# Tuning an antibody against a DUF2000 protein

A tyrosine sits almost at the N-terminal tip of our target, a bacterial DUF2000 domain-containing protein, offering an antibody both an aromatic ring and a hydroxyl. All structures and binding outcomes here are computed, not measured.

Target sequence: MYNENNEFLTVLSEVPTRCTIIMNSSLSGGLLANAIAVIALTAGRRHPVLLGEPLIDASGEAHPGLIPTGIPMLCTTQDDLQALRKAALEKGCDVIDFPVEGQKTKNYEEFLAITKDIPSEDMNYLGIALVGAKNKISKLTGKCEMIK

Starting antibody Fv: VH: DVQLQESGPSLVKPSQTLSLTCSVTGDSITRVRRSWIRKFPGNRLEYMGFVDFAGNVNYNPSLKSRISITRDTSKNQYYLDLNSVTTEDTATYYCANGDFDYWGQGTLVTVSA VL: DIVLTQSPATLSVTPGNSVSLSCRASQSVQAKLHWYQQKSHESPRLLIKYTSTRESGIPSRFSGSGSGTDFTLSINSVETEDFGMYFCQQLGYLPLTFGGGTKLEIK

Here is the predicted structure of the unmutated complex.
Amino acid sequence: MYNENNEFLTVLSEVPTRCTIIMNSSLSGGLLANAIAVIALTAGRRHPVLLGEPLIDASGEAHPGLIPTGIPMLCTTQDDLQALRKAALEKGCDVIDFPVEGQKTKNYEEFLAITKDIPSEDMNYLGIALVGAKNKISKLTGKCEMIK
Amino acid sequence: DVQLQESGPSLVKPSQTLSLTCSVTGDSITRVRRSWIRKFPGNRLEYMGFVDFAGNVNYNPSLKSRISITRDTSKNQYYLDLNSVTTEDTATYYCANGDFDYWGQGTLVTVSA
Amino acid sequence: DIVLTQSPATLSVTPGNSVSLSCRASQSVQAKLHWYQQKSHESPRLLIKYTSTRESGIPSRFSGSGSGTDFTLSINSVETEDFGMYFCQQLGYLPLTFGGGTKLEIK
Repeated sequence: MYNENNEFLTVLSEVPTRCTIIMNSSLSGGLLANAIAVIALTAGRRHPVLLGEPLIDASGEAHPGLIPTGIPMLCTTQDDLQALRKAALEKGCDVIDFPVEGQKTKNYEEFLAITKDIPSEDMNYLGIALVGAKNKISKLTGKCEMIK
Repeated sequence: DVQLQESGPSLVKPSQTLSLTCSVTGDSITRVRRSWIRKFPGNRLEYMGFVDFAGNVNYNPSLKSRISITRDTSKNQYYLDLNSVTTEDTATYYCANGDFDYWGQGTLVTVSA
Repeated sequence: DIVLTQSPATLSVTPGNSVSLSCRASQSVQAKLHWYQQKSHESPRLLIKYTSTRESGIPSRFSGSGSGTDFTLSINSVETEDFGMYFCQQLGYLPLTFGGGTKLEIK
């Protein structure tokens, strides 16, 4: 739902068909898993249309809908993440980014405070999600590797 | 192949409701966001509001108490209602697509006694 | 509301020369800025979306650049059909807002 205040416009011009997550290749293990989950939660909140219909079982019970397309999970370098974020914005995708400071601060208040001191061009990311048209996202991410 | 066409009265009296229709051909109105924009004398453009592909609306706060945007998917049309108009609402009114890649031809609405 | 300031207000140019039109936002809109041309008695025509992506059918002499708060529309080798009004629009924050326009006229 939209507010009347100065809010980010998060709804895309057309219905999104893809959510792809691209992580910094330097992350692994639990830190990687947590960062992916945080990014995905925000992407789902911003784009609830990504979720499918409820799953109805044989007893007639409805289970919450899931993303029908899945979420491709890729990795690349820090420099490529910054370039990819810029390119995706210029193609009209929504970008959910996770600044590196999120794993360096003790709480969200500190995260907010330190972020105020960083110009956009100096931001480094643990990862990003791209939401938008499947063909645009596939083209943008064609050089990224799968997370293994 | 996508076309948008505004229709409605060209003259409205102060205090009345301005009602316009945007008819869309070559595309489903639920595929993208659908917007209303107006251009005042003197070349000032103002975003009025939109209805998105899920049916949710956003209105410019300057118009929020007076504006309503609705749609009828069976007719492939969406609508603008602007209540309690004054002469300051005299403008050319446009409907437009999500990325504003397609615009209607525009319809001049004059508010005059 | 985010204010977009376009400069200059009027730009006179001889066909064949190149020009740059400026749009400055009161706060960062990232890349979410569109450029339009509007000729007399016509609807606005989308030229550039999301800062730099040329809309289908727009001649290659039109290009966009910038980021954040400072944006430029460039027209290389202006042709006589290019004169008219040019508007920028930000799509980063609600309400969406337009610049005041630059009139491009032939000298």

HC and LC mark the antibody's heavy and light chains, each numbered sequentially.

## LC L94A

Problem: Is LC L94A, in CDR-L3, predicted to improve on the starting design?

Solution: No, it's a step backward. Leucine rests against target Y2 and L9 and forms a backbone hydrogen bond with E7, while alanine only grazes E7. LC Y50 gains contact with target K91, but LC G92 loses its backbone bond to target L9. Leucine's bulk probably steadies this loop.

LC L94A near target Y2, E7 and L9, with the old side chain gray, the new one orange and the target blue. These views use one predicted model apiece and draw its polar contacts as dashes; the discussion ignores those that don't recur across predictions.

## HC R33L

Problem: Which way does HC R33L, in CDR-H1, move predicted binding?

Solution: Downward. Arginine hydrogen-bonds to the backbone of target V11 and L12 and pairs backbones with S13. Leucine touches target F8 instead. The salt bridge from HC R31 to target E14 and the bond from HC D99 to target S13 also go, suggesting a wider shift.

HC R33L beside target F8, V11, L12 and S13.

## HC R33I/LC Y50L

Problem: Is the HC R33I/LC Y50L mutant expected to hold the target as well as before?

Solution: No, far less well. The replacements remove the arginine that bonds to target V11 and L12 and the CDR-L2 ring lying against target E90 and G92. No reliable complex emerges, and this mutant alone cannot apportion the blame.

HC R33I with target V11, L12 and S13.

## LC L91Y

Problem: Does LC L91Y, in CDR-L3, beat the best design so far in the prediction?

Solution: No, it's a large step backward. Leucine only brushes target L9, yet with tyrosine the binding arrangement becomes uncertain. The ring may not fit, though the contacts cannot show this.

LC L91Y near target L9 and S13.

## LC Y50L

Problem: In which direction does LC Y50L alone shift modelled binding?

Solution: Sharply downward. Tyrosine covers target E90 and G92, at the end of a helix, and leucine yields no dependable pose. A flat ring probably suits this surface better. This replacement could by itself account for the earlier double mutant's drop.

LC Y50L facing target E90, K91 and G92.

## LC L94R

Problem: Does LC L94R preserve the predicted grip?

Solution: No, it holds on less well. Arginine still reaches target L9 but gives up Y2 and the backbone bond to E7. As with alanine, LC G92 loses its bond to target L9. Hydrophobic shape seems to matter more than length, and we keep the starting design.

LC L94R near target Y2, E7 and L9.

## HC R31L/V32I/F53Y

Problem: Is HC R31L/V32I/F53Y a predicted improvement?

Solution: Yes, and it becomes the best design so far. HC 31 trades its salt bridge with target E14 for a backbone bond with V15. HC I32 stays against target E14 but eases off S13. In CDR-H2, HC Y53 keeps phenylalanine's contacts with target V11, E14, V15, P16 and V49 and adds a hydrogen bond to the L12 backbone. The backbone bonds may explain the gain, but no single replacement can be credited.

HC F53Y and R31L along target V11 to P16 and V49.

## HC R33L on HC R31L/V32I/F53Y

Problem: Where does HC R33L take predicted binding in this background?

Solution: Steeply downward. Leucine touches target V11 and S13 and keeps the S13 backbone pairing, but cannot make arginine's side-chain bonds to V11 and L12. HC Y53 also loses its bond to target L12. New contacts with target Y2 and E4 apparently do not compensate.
* * *
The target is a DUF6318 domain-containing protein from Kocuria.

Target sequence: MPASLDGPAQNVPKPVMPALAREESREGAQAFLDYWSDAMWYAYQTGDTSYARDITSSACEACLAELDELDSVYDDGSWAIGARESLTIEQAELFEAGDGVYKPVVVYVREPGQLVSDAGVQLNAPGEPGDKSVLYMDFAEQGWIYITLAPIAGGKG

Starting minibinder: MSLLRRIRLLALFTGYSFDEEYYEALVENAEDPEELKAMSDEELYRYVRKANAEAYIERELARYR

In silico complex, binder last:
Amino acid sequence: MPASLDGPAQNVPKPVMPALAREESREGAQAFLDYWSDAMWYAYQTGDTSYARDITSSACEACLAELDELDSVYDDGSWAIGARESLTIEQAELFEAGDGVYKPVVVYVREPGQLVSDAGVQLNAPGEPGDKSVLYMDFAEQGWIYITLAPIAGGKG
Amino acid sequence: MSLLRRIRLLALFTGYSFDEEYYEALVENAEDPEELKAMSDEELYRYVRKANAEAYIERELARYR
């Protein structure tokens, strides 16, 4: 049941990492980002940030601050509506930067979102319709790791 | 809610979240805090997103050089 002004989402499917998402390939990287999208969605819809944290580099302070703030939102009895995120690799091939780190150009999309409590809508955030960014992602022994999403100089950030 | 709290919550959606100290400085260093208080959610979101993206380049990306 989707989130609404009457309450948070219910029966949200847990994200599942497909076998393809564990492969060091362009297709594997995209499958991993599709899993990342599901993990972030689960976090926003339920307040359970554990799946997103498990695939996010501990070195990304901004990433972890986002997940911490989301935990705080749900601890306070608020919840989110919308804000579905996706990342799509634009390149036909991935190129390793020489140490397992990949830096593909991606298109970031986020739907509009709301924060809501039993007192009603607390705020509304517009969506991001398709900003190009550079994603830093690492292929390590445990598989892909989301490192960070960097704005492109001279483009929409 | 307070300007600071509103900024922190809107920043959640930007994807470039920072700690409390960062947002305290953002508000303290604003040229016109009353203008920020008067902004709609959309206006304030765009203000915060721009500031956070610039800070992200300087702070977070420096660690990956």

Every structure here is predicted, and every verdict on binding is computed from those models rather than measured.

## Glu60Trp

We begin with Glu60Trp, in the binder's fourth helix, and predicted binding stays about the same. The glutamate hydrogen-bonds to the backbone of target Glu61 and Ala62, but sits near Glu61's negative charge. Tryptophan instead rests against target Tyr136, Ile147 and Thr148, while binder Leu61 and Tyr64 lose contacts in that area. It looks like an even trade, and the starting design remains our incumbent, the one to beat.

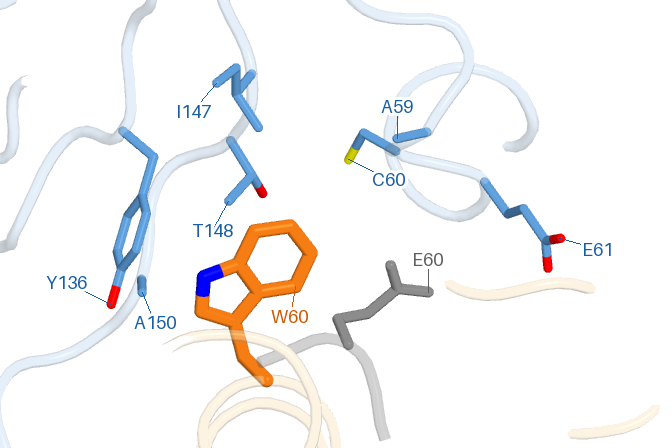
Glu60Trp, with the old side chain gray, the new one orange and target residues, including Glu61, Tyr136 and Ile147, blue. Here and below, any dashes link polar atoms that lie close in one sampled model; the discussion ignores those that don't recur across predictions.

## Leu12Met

▶ [Try it] Filter the records for the string "measured" and copy every line that holds it.

▶ [Your solution]
A tyrosine sits almost at the N-terminal tip of our target, a bacterial DUF2000 domain-containing protein, offering an antibody both an aromatic ring and a hydroxyl. All structures and binding outcomes here are computed, not measured.
Every structure here is predicted, and every verdict on binding is computed from those models rather than measured.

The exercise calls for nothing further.